The issue: One wall in the room has a 2 inch jog in it. Meaning, the right half of the room is 2 inches deeper than the left half.

I'm wondering if I can screw "surface studs" on top of the plaster wall inline with the studs behind the wall to line it up with the left half? Adding those "surface studs" would even out the full length of that wall for a single smooth surface. Does anyone see an issue with this? Or any other suggestions?

  • 1
    I would pull the plaster out and sister some new studs to the existing ones out the 2+ inches once the plaster is removed. This will make adjusting the electrical outlets easier. The added bonus of adding sister studs would be strength and less chance of imperfections in the plaster causing the wall to bow.
    – Ed Beal
    Aug 5 '16 at 18:58
  • Ugh... I'd really rather not deal with pulling the plaster down.
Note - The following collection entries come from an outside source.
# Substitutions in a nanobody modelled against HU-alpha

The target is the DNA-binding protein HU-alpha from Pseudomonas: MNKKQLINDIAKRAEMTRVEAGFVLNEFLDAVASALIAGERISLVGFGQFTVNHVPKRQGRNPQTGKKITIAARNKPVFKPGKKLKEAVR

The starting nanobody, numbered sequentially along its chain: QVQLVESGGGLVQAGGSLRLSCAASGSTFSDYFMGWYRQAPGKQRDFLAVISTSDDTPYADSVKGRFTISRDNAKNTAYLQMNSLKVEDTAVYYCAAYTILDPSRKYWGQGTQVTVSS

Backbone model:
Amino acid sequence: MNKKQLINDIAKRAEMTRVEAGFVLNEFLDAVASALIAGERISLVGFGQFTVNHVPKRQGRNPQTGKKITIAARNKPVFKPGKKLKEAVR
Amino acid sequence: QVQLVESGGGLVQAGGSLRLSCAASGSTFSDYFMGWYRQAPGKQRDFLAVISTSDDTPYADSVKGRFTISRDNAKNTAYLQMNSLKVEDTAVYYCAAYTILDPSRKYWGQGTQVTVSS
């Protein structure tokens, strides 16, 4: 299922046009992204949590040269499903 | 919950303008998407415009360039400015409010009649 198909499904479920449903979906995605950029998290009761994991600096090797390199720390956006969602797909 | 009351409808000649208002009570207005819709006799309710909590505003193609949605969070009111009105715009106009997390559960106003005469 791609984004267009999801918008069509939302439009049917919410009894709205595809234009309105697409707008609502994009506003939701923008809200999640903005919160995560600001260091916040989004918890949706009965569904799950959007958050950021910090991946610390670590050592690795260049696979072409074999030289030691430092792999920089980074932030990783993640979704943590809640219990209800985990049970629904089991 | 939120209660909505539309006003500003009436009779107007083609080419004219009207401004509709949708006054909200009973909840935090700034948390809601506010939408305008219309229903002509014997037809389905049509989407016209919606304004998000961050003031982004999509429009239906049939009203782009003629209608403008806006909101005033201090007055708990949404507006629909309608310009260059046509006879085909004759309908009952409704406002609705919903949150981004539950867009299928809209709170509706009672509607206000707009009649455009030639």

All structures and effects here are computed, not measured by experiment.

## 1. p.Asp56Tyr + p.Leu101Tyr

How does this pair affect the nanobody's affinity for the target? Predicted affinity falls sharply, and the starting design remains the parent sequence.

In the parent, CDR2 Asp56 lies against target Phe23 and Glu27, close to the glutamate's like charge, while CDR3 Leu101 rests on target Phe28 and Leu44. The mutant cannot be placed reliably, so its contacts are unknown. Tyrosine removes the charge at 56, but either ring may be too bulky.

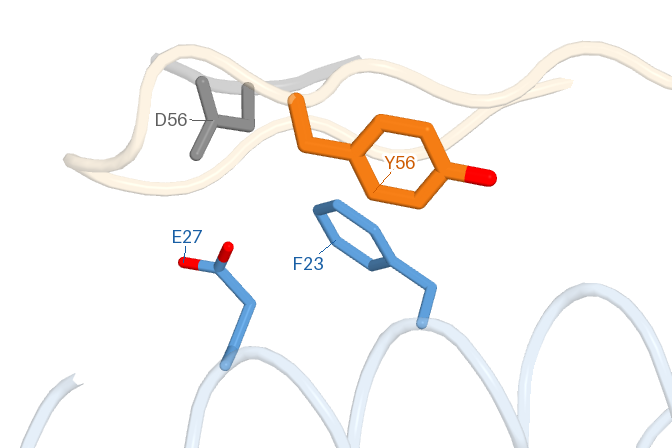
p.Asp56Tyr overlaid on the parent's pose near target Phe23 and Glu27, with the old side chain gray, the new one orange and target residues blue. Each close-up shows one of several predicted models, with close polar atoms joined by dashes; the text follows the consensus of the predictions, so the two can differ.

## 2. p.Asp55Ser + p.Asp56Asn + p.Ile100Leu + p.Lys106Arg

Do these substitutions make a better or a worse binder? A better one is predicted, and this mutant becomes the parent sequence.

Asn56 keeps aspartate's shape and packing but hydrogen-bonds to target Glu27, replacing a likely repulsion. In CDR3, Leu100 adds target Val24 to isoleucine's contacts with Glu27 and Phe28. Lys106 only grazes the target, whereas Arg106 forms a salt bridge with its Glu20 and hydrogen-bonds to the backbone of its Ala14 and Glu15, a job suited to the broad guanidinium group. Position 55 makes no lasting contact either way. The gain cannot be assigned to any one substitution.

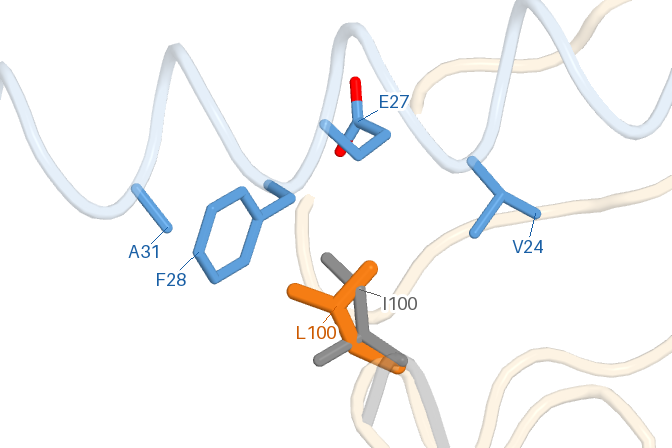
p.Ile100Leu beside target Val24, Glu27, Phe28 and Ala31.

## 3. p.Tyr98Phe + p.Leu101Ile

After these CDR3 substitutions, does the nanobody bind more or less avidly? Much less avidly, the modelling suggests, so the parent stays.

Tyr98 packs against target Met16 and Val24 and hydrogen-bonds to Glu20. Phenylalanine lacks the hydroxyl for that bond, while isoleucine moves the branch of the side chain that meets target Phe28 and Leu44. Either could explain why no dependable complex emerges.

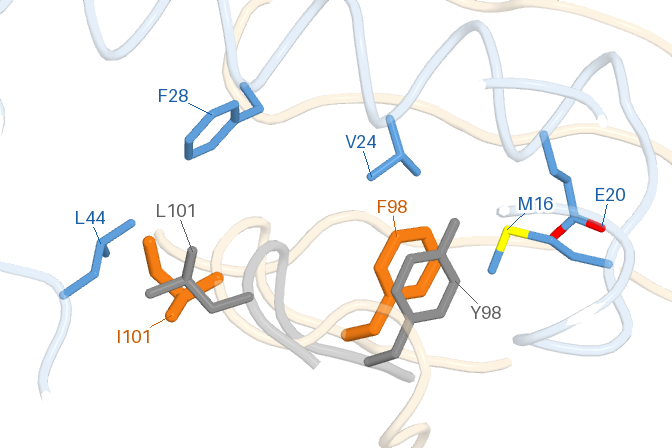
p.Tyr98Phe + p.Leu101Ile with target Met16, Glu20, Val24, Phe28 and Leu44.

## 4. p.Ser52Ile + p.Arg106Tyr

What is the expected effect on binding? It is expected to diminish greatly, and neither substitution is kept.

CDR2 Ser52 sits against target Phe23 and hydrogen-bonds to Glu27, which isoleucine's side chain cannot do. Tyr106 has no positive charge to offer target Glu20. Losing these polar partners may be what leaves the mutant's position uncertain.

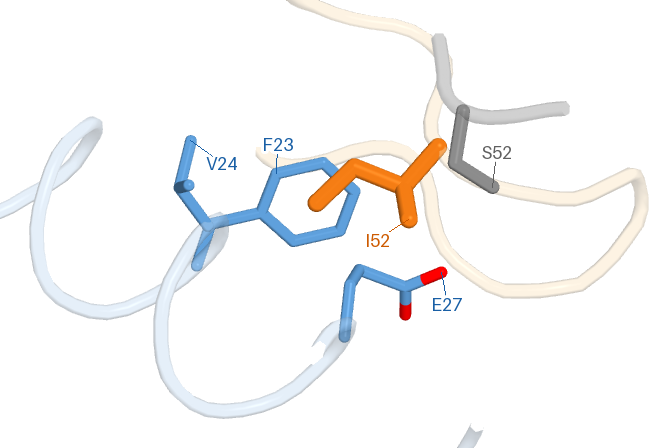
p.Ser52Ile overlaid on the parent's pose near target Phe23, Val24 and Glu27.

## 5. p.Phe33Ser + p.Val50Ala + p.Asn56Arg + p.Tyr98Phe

That's my real motivation to just cover it. 120 yr old house... no outlets on that wall and not needed.
    – MLars
    Aug 5 '16 at 20:15

Yes, you can do that. I'd use 4" gold construction screws every 24" or so. If this results in a wavy plane, simply insert shims behind the studs near screws where needed.

I would remove the corner bead (if present) at the jog and tape to just the plaster. This will help eliminate the "ski jump" that's often present at outside corners, especially once you add another layer of tape.